* _Task directions_
Leave out the pictures and copy each record below exactly.

* _Stored data entries_
══════════════════════════════

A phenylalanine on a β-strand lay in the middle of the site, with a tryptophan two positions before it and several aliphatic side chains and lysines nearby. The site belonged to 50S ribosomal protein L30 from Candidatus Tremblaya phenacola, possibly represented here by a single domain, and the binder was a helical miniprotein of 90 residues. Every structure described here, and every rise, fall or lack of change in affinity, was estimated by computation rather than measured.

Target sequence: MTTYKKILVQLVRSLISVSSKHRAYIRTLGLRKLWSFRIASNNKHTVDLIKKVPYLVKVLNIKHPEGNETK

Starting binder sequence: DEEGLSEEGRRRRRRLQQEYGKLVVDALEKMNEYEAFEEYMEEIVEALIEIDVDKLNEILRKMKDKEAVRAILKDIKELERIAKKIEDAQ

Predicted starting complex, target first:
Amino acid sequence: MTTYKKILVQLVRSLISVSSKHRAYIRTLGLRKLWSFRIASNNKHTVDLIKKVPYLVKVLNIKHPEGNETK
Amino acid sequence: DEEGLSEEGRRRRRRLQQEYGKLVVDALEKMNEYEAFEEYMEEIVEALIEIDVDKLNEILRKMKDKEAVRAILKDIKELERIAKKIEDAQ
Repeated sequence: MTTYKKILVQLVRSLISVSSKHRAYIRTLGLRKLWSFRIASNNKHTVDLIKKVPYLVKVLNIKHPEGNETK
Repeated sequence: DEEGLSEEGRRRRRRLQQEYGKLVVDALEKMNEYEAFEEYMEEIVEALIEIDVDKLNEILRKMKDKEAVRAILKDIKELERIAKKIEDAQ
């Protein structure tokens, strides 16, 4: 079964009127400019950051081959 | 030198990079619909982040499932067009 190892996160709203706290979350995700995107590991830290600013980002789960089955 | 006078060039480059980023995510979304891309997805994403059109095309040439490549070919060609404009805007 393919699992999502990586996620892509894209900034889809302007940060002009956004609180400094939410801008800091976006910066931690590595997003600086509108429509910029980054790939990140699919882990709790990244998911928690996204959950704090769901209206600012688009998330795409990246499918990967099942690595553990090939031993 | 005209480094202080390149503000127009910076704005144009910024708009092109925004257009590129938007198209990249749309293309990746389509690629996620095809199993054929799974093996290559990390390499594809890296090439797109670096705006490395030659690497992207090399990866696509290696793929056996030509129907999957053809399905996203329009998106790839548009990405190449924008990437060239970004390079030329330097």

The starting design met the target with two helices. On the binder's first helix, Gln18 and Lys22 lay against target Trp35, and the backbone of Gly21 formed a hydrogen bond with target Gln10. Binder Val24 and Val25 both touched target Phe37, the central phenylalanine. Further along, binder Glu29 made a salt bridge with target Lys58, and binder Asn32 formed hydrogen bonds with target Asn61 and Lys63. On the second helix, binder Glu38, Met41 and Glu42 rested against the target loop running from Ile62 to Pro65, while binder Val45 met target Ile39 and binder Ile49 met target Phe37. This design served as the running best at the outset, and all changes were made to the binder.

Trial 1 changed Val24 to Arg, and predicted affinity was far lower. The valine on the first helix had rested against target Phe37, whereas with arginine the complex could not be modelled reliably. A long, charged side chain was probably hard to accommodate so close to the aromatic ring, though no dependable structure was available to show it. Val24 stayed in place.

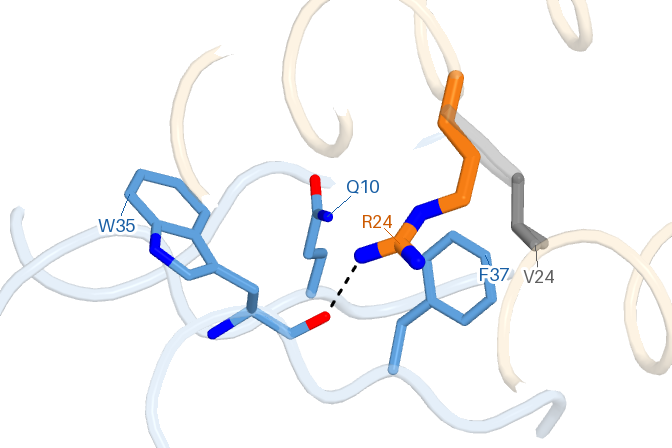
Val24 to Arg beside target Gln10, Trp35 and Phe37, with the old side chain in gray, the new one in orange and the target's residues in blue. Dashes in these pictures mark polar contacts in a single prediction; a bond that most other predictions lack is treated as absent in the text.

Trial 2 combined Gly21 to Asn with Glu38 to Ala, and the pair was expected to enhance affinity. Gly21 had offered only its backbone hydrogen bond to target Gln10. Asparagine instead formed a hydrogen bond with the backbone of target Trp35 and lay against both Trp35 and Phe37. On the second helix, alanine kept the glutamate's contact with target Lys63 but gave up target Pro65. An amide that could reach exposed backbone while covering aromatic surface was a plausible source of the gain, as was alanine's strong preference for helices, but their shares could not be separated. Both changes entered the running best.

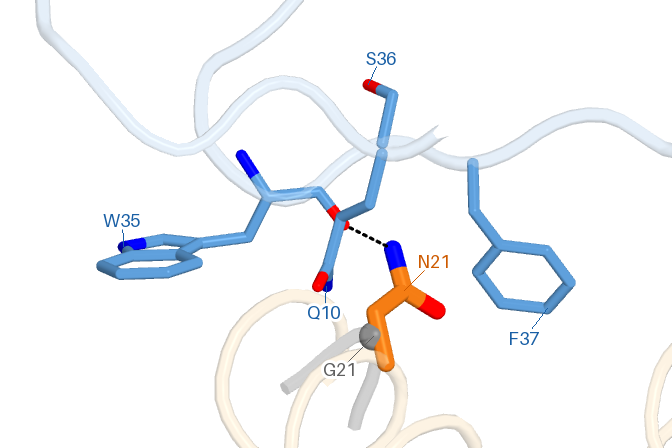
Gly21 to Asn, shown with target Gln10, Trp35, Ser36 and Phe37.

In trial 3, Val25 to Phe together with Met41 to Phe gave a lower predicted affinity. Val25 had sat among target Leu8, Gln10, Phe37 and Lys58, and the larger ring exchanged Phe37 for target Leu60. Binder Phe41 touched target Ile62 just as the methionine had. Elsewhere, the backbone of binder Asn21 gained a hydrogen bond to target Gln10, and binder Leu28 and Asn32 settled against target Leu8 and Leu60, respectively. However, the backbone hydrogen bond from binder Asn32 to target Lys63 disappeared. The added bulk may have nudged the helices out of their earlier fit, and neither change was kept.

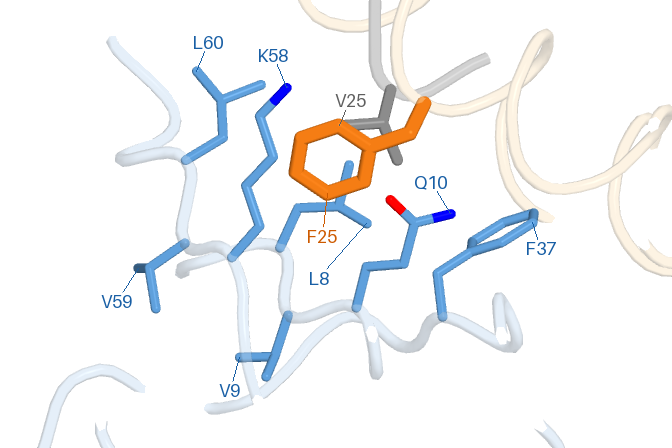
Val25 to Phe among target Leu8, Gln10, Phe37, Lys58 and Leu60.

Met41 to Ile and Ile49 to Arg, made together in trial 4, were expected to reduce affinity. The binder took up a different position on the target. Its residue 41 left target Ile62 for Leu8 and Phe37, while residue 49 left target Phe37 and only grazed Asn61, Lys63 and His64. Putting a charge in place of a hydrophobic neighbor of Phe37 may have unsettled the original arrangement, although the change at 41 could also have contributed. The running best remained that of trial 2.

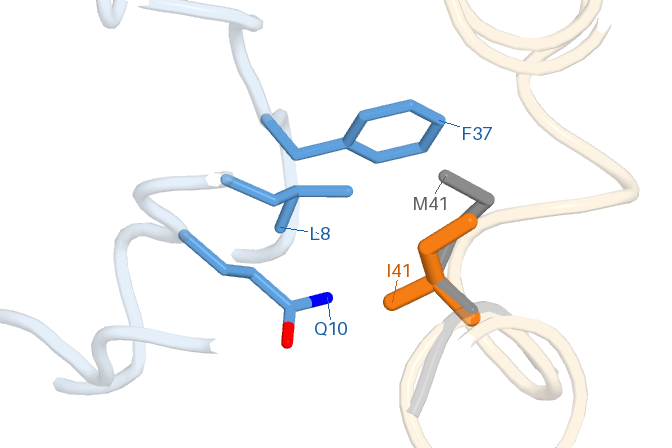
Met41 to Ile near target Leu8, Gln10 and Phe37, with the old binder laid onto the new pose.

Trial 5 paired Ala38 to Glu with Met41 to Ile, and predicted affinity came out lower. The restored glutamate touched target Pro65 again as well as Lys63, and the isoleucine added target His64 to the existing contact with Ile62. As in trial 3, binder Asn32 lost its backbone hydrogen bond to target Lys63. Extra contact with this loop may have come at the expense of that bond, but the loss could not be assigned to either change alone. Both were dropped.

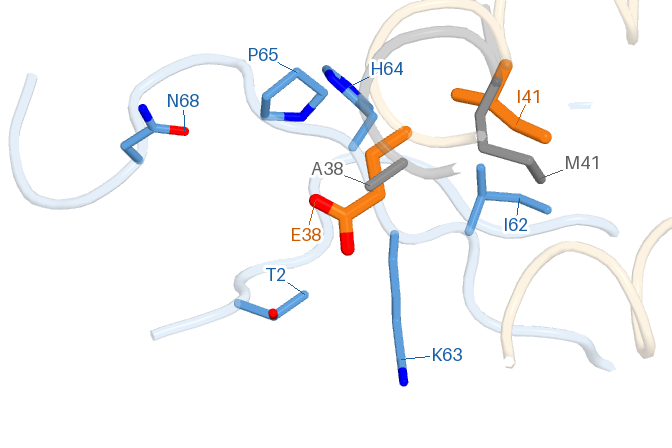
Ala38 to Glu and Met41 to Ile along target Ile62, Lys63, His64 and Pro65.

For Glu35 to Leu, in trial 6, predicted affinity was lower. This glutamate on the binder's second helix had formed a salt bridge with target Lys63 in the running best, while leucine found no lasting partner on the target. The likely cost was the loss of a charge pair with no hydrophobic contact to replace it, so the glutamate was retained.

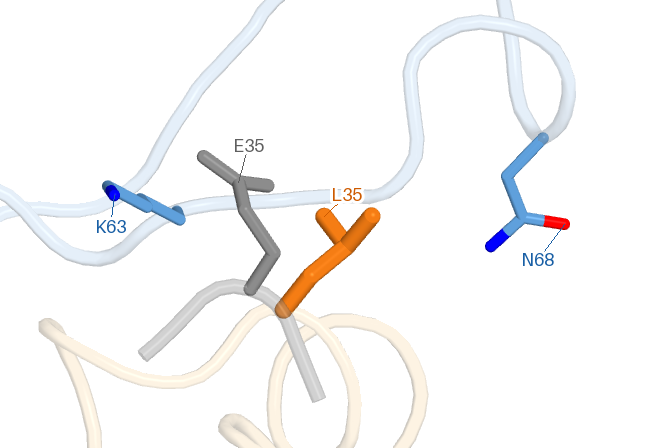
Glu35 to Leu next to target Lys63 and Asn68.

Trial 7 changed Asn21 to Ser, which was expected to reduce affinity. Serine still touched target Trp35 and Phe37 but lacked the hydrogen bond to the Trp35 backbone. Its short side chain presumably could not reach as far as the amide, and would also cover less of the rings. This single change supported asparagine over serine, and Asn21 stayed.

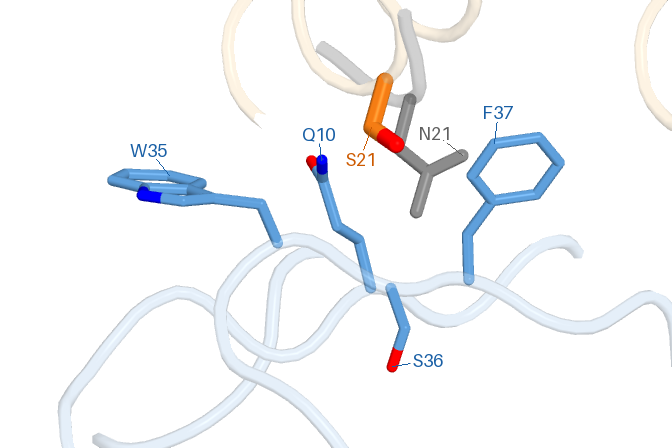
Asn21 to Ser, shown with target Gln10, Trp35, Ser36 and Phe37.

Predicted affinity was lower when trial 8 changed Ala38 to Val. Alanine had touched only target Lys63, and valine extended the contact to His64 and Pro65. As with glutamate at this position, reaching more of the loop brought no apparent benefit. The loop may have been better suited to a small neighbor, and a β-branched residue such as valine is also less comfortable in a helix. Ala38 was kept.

══════════════════════════════

* _Task response_
A phenylalanine on a β-strand lay in the middle of the site, with a tryptophan two positions before it and several aliphatic side chains and lysines nearby. The site belonged to 50S ribosomal protein L30 from Candidatus Tremblaya phenacola, possibly represented here by a single domain, and the binder was a helical miniprotein of 90 residues. Every structure described here, and every rise, fall or lack of change in affinity, was estimated by computation rather than measured.

Target sequence: MTTYKKILVQLVRSLISVSSKHRAYIRTLGLRKLWSFRIASNNKHTVDLIKKVPYLVKVLNIKHPEGNETK

Starting binder sequence: DEEGLSEEGRRRRRRLQQEYGKLVVDALEKMNEYEAFEEYMEEIVEALIEIDVDKLNEILRKMKDKEAVRAILKDIKELERIAKKIEDAQ

Predicted starting complex, target first:
Amino acid sequence: MTTYKKILVQLVRSLISVSSKHRAYIRTLGLRKLWSFRIASNNKHTVDLIKKVPYLVKVLNIKHPEGNETK
Amino acid sequence: DEEGLSEEGRRRRRRLQQEYGKLVVDALEKMNEYEAFEEYMEEIVEALIEIDVDKLNEILRKMKDKEAVRAILKDIKELERIAKKIEDAQ
Repeated sequence: MTTYKKILVQLVRSLISVSSKHRAYIRTLGLRKLWSFRIASNNKHTVDLIKKVPYLVKVLNIKHPEGNETK
Repeated sequence: DEEGLSEEGRRRRRRLQQEYGKLVVDALEKMNEYEAFEEYMEEIVEALIEIDVDKLNEILRKMKDKEAVRAILKDIKELERIAKKIEDAQ
């Protein structure tokens, strides 16, 4: 079964009127400019950051081959 | 030198990079619909982040499932067009 190892996160709203706290979350995700995107590991830290600013980002789960089955 | 006078060039480059980023995510979304891309997805994403059109095309040439490549070919060609404009805007 393919699992999502990586996620892509894209900034889809302007940060002009956004609180400094939410801008800091976006910066931690590595997003600086509108429509910029980054790939990140699919882990709790990244998911928690996204959950704090769901209206600012688009998330795409990246499918990967099942690595553990090939031993 | 005209480094202080390149503000127009910076704005144009910024708009092109925004257009590129938007198209990249749309293309990746389509690629996620095809199993054929799974093996290559990390390499594809890296090439797109670096705006490395030659690497992207090399990866696509290696793929056996030509129907999957053809399905996203329009998106790839548009990405190449924008990437060239970004390079030329330097």

The starting design met the target with two helices. On the binder's first helix, Gln18 and Lys22 lay against target Trp35, and the backbone of Gly21 formed a hydrogen bond with target Gln10. Binder Val24 and Val25 both touched target Phe37, the central phenylalanine. Further along, binder Glu29 made a salt bridge with target Lys58, and binder Asn32 formed hydrogen bonds with target Asn61 and Lys63. On the second helix, binder Glu38, Met41 and Glu42 rested against the target loop running from Ile62 to Pro65, while binder Val45 met target Ile39 and binder Ile49 met target Phe37. This design served as the running best at the outset, and all changes were made to the binder.

Trial 1 changed Val24 to Arg, and predicted affinity was far lower. The valine on the first helix had rested against target Phe37, whereas with arginine the complex could not be modelled reliably. A long, charged side chain was probably hard to accommodate so close to the aromatic ring, though no dependable structure was available to show it. Val24 stayed in place.

Val24 to Arg beside target Gln10, Trp35 and Phe37, with the old side chain in gray, the new one in orange and the target's residues in blue. Dashes in these pictures mark polar contacts in a single prediction; a bond that most other predictions lack is treated as absent in the text.

Trial 2 combined Gly21 to Asn with Glu38 to Ala, and the pair was expected to enhance affinity. Gly21 had offered only its backbone hydrogen bond to target Gln10. Asparagine instead formed a hydrogen bond with the backbone of target Trp35 and lay against both Trp35 and Phe37. On the second helix, alanine kept the glutamate's contact with target Lys63 but gave up target Pro65. An amide that could reach exposed backbone while covering aromatic surface was a plausible source of the gain, as was alanine's strong preference for helices, but their shares could not be separated. Both changes entered the running best.

Gly21 to Asn, shown with target Gln10, Trp35, Ser36 and Phe37.

In trial 3, Val25 to Phe together with Met41 to Phe gave a lower predicted affinity. Val25 had sat among target Leu8, Gln10, Phe37 and Lys58, and the larger ring exchanged Phe37 for target Leu60. Binder Phe41 touched target Ile62 just as the methionine had. Elsewhere, the backbone of binder Asn21 gained a hydrogen bond to target Gln10, and binder Leu28 and Asn32 settled against target Leu8 and Leu60, respectively. However, the backbone hydrogen bond from binder Asn32 to target Lys63 disappeared. The added bulk may have nudged the helices out of their earlier fit, and neither change was kept.

Val25 to Phe among target Leu8, Gln10, Phe37, Lys58 and Leu60.

Met41 to Ile and Ile49 to Arg, made together in trial 4, were expected to reduce affinity. The binder took up a different position on the target. Its residue 41 left target Ile62 for Leu8 and Phe37, while residue 49 left target Phe37 and only grazed Asn61, Lys63 and His64. Putting a charge in place of a hydrophobic neighbor of Phe37 may have unsettled the original arrangement, although the change at 41 could also have contributed. The running best remained that of trial 2.

Met41 to Ile near target Leu8, Gln10 and Phe37, with the old binder laid onto the new pose.

Trial 5 paired Ala38 to Glu with Met41 to Ile, and predicted affinity came out lower. The restored glutamate touched target Pro65 again as well as Lys63, and the isoleucine added target His64 to the existing contact with Ile62. As in trial 3, binder Asn32 lost its backbone hydrogen bond to target Lys63. Extra contact with this loop may have come at the expense of that bond, but the loss could not be assigned to either change alone. Both were dropped.

Ala38 to Glu and Met41 to Ile along target Ile62, Lys63, His64 and Pro65.

For Glu35 to Leu, in trial 6, predicted affinity was lower. This glutamate on the binder's second helix had formed a salt bridge with target Lys63 in the running best, while leucine found no lasting partner on the target. The likely cost was the loss of a charge pair with no hydrophobic contact to replace it, so the glutamate was retained.

Glu35 to Leu next to target Lys63 and Asn68.

Trial 7 changed Asn21 to Ser, which was expected to reduce affinity. Serine still touched target Trp35 and Phe37 but lacked the hydrogen bond to the Trp35 backbone. Its short side chain presumably could not reach as far as the amide, and would also cover less of the rings. This single change supported asparagine over serine, and Asn21 stayed.

Asn21 to Ser, shown with target Gln10, Trp35, Ser36 and Phe37.

Predicted affinity was lower when trial 8 changed Ala38 to Val. Alanine had touched only target Lys63, and valine extended the contact to His64 and Pro65. As with glutamate at this position, reaching more of the loop brought no apparent benefit. The loop may have been better suited to a small neighbor, and a β-branched residue such as valine is also less comfortable in a helix. Ala38 was kept.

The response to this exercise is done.